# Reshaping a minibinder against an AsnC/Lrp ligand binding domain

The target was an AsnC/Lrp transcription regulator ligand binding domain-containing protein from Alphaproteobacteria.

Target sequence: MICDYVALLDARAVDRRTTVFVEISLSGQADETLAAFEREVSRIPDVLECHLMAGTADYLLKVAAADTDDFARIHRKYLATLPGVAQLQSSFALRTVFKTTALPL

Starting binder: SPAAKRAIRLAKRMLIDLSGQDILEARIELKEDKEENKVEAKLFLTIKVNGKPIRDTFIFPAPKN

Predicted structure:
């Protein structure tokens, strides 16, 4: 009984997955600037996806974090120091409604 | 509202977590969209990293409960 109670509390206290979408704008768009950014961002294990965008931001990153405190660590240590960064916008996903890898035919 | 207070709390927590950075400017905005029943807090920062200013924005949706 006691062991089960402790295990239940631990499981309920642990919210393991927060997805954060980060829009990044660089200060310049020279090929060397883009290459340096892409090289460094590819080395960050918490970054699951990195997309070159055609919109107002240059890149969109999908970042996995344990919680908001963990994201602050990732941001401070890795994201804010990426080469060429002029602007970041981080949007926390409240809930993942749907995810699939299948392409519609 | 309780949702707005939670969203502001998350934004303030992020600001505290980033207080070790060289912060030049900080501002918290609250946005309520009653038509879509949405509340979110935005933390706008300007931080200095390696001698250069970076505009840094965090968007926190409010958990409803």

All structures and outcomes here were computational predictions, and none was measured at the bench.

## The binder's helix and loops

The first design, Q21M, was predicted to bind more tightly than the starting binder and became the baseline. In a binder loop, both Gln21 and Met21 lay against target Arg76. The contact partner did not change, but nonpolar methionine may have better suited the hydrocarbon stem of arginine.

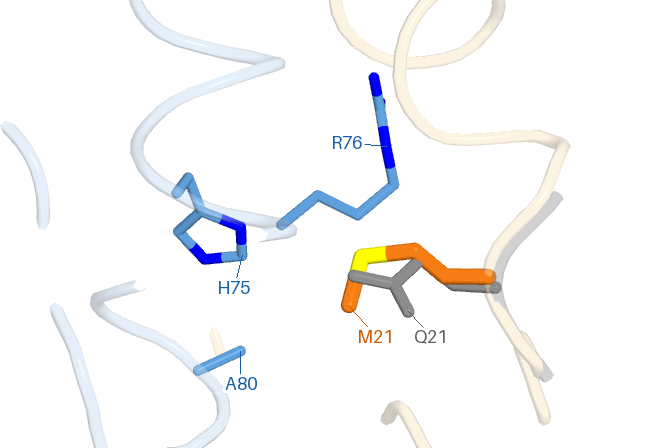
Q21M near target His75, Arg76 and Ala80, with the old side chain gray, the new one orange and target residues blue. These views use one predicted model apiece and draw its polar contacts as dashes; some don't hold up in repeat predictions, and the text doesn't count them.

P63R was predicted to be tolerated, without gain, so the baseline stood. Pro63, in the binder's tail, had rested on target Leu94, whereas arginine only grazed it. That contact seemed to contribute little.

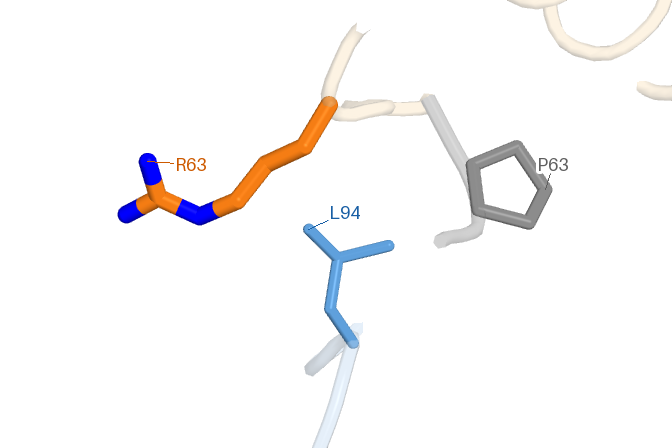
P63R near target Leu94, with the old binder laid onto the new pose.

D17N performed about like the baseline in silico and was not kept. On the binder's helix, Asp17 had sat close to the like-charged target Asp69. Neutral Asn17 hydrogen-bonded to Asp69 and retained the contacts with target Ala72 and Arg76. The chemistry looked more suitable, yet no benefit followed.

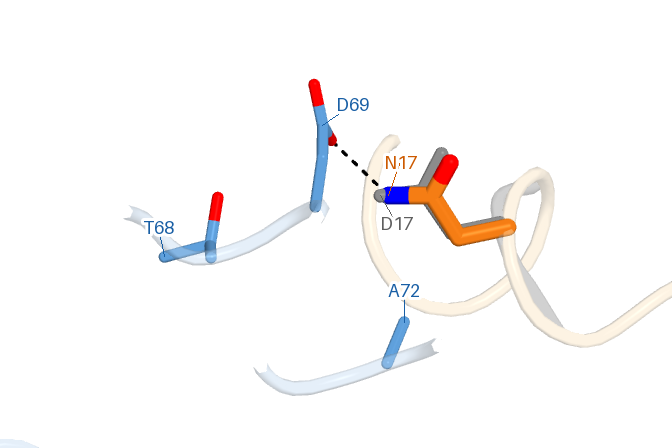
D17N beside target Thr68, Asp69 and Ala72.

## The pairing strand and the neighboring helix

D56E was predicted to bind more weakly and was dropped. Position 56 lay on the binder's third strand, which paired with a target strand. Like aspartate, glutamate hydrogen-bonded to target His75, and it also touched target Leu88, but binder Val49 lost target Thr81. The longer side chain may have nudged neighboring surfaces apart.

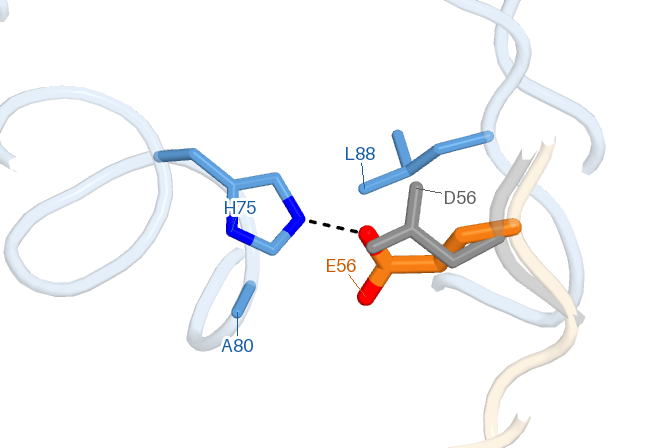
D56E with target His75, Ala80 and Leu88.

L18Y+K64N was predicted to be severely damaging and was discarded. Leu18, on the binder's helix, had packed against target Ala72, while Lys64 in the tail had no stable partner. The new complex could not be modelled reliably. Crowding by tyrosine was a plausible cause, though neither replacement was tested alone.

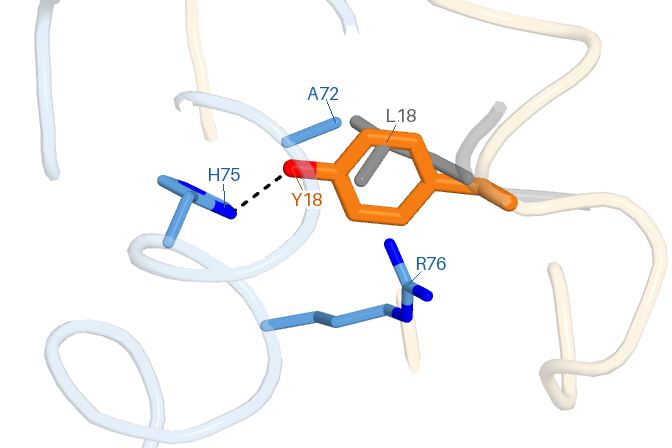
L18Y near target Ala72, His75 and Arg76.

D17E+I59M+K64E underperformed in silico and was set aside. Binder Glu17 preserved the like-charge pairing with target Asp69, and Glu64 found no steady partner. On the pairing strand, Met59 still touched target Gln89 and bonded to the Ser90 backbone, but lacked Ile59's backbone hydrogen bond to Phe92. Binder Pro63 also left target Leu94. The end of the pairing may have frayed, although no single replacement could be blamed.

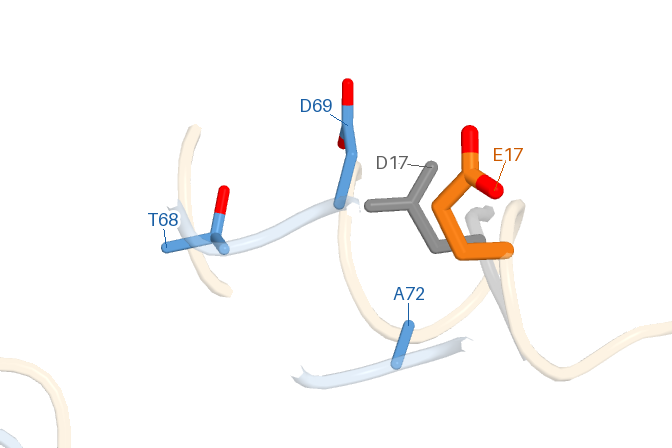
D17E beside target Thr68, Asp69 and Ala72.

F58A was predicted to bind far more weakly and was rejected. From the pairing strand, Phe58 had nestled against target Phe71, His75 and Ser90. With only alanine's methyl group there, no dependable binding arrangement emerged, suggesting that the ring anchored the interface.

* _EXERCISE BRIEF_:
Take the listing above and print it exactly, apart from the pictures.

* _OUTPUT FOR THIS TASK_:
# Reshaping a minibinder against an AsnC/Lrp ligand binding domain

The target was an AsnC/Lrp transcription regulator ligand binding domain-containing protein from Alphaproteobacteria.

Target sequence: MICDYVALLDARAVDRRTTVFVEISLSGQADETLAAFEREVSRIPDVLECHLMAGTADYLLKVAAADTDDFARIHRKYLATLPGVAQLQSSFALRTVFKTTALPL

Starting binder: SPAAKRAIRLAKRMLIDLSGQDILEARIELKEDKEENKVEAKLFLTIKVNGKPIRDTFIFPAPKN

Predicted structure:
């Protein structure tokens, strides 16, 4: 009984997955600037996806974090120091409604 | 509202977590969209990293409960 109670509390206290979408704008768009950014961002294990965008931001990153405190660590240590960064916008996903890898035919 | 207070709390927590950075400017905005029943807090920062200013924005949706 006691062991089960402790295990239940631990499981309920642990919210393991927060997805954060980060829009990044660089200060310049020279090929060397883009290459340096892409090289460094590819080395960050918490970054699951990195997309070159055609919109107002240059890149969109999908970042996995344990919680908001963990994201602050990732941001401070890795994201804010990426080469060429002029602007970041981080949007926390409240809930993942749907995810699939299948392409519609 | 309780949702707005939670969203502001998350934004303030992020600001505290980033207080070790060289912060030049900080501002918290609250946005309520009653038509879509949405509340979110935005933390706008300007931080200095390696001698250069970076505009840094965090968007926190409010958990409803």

All structures and outcomes here were computational predictions, and none was measured at the bench.

## The binder's helix and loops

The first design, Q21M, was predicted to bind more tightly than the starting binder and became the baseline. In a binder loop, both Gln21 and Met21 lay against target Arg76. The contact partner did not change, but nonpolar methionine may have better suited the hydrocarbon stem of arginine.

Q21M near target His75, Arg76 and Ala80, with the old side chain gray, the new one orange and target residues blue. These views use one predicted model apiece and draw its polar contacts as dashes; some don't hold up in repeat predictions, and the text doesn't count them.

P63R was predicted to be tolerated, without gain, so the baseline stood. Pro63, in the binder's tail, had rested on target Leu94, whereas arginine only grazed it. That contact seemed to contribute little.

P63R near target Leu94, with the old binder laid onto the new pose.

D17N performed about like the baseline in silico and was not kept. On the binder's helix, Asp17 had sat close to the like-charged target Asp69. Neutral Asn17 hydrogen-bonded to Asp69 and retained the contacts with target Ala72 and Arg76. The chemistry looked more suitable, yet no benefit followed.

D17N beside target Thr68, Asp69 and Ala72.

## The pairing strand and the neighboring helix

D56E was predicted to bind more weakly and was dropped. Position 56 lay on the binder's third strand, which paired with a target strand. Like aspartate, glutamate hydrogen-bonded to target His75, and it also touched target Leu88, but binder Val49 lost target Thr81. The longer side chain may have nudged neighboring surfaces apart.

D56E with target His75, Ala80 and Leu88.

L18Y+K64N was predicted to be severely damaging and was discarded. Leu18, on the binder's helix, had packed against target Ala72, while Lys64 in the tail had no stable partner. The new complex could not be modelled reliably. Crowding by tyrosine was a plausible cause, though neither replacement was tested alone.

L18Y near target Ala72, His75 and Arg76.

D17E+I59M+K64E underperformed in silico and was set aside. Binder Glu17 preserved the like-charge pairing with target Asp69, and Glu64 found no steady partner. On the pairing strand, Met59 still touched target Gln89 and bonded to the Ser90 backbone, but lacked Ile59's backbone hydrogen bond to Phe92. Binder Pro63 also left target Leu94. The end of the pairing may have frayed, although no single replacement could be blamed.

D17E beside target Thr68, Asp69 and Ala72.

F58A was predicted to bind far more weakly and was rejected. From the pairing strand, Phe58 had nestled against target Phe71, His75 and Ser90. With only alanine's methyl group there, no dependable binding arrangement emerged, suggesting that the ring anchored the interface.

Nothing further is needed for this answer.